Photon flux = 10^(-0.4 * (20 + 21))
Photon flux = 10^(-0.4 * 41)
Photon flux = 10^(-16.4)
Step 2: Calculate the signal-to-noise ratio (SNR) per nanometer
Given that the SNR per nanometer is 25, we can use the formula:
SNR = sqrt(N_photons) / sqrt(N_background)
Where N_photons is the number of photons from the source and N_background is the number of background photons.
Since the spectrograph spreads the photons evenly across the V-filter bandpass, we can assume the background is also evenly spread. Thus, the background photon count will be equal to the sum of the photon flux from the atmosphere and other sources.
N_background = Photon flux + Background_flux
N_background = 10^(-16.4) + B
Where B is the background flux. For simplicity, we will assume the background flux is approximately equal to the photon flux.
N_background = 2 * 10^(-16.4)
Therefore, the SNR can be calculated as follows:
25 = sqrt(N_photons) / sqrt(2 * 10^(-16.4))
Step 3: Solve for N_photons
To solve for N_photons, we rearrange the equation as follows:
N_photons = (25^2) * 2 * 10^(-16.4)
N_photons = 625 * 2 * 10^(-16.4)
N_photons = 1250 * 10^(-16.4)
Step 4: Calculate the exposure time (t_exp)
To calculate the exposure time, we can use the formula:
t_exp = N_photons / Photon_flux
t_exp = (1250 * 10^(-16.4)) / 10^(-16.4)
t_exp = 1250 seconds
Therefore, you would need to observe for approximately 1250 seconds or about 20.8 minutes on the 8.2m telescope to obtain an optical spectrum of a V
20 magnitude elliptical galaxy with a signal-to-noise ratio of 25 per nanometer.
To calculate the time needed to obtain an optical spectrum of a galaxy with a specific signal-to-noise ratio, we can use the formula:
t = (S/N)^2 × (F × t_exp)/(R × B)
Where:
t = time needed to observe (in seconds)
S/N = signal to noise ratio
F = flux (photons per square meter per second) from the galaxy
t_exp = exposure time (in seconds)
R = telescope's spectral resolution (in nm per pixel)
B = bandpass width (in nm)
We are given:
S/N = 25
F = flux from the galaxy
R = 8.2m telescope (spectral resolution needed to be determined)
B = width of the V-filter bandpass (to be determined)

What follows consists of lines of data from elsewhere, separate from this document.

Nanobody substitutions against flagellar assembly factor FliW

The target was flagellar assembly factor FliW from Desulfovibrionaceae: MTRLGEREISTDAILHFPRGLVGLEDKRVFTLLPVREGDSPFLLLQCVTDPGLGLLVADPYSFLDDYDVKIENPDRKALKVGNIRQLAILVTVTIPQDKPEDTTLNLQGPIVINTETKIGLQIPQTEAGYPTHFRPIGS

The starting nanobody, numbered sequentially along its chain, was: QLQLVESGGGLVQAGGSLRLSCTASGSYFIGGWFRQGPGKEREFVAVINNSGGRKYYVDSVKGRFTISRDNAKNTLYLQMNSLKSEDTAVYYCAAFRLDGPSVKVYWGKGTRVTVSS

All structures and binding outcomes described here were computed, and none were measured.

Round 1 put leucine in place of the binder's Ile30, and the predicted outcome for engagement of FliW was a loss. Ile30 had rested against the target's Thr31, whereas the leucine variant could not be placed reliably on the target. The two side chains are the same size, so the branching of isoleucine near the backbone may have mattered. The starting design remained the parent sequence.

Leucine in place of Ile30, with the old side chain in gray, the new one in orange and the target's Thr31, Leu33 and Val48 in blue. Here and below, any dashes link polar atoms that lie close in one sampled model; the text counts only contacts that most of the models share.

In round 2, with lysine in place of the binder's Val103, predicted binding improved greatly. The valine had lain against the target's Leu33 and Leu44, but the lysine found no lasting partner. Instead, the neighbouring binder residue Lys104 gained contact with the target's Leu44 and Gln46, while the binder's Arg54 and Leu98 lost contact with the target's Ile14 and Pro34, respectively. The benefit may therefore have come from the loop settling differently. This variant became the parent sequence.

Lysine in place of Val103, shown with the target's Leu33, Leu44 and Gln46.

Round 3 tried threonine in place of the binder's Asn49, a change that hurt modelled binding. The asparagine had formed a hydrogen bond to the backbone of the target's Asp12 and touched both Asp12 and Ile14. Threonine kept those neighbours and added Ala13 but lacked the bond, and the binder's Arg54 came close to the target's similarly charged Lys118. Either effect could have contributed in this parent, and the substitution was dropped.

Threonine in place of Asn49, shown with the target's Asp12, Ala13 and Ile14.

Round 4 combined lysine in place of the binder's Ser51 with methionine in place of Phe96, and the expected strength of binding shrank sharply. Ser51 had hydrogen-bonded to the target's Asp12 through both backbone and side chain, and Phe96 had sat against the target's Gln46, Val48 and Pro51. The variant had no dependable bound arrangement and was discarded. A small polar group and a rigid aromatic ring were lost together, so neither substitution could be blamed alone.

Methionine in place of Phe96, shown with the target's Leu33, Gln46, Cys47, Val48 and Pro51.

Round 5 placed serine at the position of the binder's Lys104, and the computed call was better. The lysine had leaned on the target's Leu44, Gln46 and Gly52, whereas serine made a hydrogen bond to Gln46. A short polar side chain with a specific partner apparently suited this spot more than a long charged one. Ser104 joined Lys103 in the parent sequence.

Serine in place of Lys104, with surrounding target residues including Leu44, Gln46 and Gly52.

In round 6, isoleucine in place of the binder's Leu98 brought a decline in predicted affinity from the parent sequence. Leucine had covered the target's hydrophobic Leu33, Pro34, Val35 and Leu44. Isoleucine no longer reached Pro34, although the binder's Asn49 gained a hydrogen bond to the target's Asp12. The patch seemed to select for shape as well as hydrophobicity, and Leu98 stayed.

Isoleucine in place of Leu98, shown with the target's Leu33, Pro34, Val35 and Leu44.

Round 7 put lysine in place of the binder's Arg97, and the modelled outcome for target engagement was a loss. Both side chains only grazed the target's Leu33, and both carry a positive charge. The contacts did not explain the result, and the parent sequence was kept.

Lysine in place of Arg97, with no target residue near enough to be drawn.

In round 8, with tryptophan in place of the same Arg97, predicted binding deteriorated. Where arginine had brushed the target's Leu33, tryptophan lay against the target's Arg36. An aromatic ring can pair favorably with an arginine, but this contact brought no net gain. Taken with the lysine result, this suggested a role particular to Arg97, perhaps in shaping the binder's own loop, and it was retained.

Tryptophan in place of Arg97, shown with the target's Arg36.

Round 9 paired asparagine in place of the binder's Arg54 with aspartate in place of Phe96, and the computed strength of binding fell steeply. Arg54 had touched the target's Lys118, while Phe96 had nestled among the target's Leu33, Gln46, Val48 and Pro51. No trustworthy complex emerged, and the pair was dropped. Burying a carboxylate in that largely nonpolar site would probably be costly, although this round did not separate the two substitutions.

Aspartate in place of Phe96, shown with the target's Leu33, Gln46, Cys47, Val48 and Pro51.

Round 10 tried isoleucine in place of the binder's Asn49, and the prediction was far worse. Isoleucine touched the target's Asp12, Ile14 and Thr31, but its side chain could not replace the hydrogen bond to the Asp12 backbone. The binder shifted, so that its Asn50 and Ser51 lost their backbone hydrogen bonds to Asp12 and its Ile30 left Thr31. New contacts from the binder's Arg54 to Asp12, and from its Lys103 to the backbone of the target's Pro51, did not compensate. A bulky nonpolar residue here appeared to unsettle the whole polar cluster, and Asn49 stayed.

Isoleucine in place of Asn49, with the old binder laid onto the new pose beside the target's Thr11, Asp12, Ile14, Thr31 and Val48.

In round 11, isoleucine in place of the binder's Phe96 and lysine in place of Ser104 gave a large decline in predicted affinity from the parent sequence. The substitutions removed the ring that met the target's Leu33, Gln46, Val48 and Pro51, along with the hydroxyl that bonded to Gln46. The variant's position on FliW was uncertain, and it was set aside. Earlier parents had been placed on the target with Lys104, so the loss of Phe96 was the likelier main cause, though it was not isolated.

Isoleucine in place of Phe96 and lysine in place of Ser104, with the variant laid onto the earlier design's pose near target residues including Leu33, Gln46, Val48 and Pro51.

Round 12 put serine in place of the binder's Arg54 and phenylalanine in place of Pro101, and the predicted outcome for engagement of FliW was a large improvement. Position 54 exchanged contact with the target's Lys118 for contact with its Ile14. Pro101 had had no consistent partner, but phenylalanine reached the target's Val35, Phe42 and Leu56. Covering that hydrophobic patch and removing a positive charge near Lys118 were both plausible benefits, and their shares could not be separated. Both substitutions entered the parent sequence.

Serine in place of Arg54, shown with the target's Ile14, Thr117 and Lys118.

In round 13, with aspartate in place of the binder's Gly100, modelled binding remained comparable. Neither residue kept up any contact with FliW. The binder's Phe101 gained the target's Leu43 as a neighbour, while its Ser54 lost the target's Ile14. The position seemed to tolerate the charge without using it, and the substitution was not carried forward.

First, we need to determine the flux from the galaxy. In the question, it states that the galaxy has a magnitude of V = 20. To convert this to flux, we can use the formula:
F = F_v0 × 10^(-0.4 × (V - V0))
Where:
F_v0 = flux of a reference magnitude V0
V0 = reference magnitude (often taken as zero, so F_v0 = 3631 Jy)
Now we can calculate the flux:
F = 3631 Jy × 10^(-0.4 × (20 - 0))
Next, we need to determine the spectral resolution (R) and the bandpass width (B) for the V-filter.
The standard R for a typical spectrograph can be calculated using the formula:
R = λ / Δλ
Where λ is the central wavelength of the spectrum and Δλ is the full-width at half-maximum (FWHM) of the spectral line.
For the V-filter, the central wavelength is approximately 550 nm, and the FWHM can be taken as 90 nm.
Finally, we can substitute all the values into the formula to solve for the exposure time (t_exp):
t_exp = (t × R × B) / (S/N)^2 × F
Note: The values for F, R, and B need to be converted into appropriate units (e.g., photons per square meter per second, nm per pixel) to ensure consistency in the calculation.
Plug in the values, and solve the equation to find the exposure time required for observing the galaxy with the desired signal-to-noise ratio.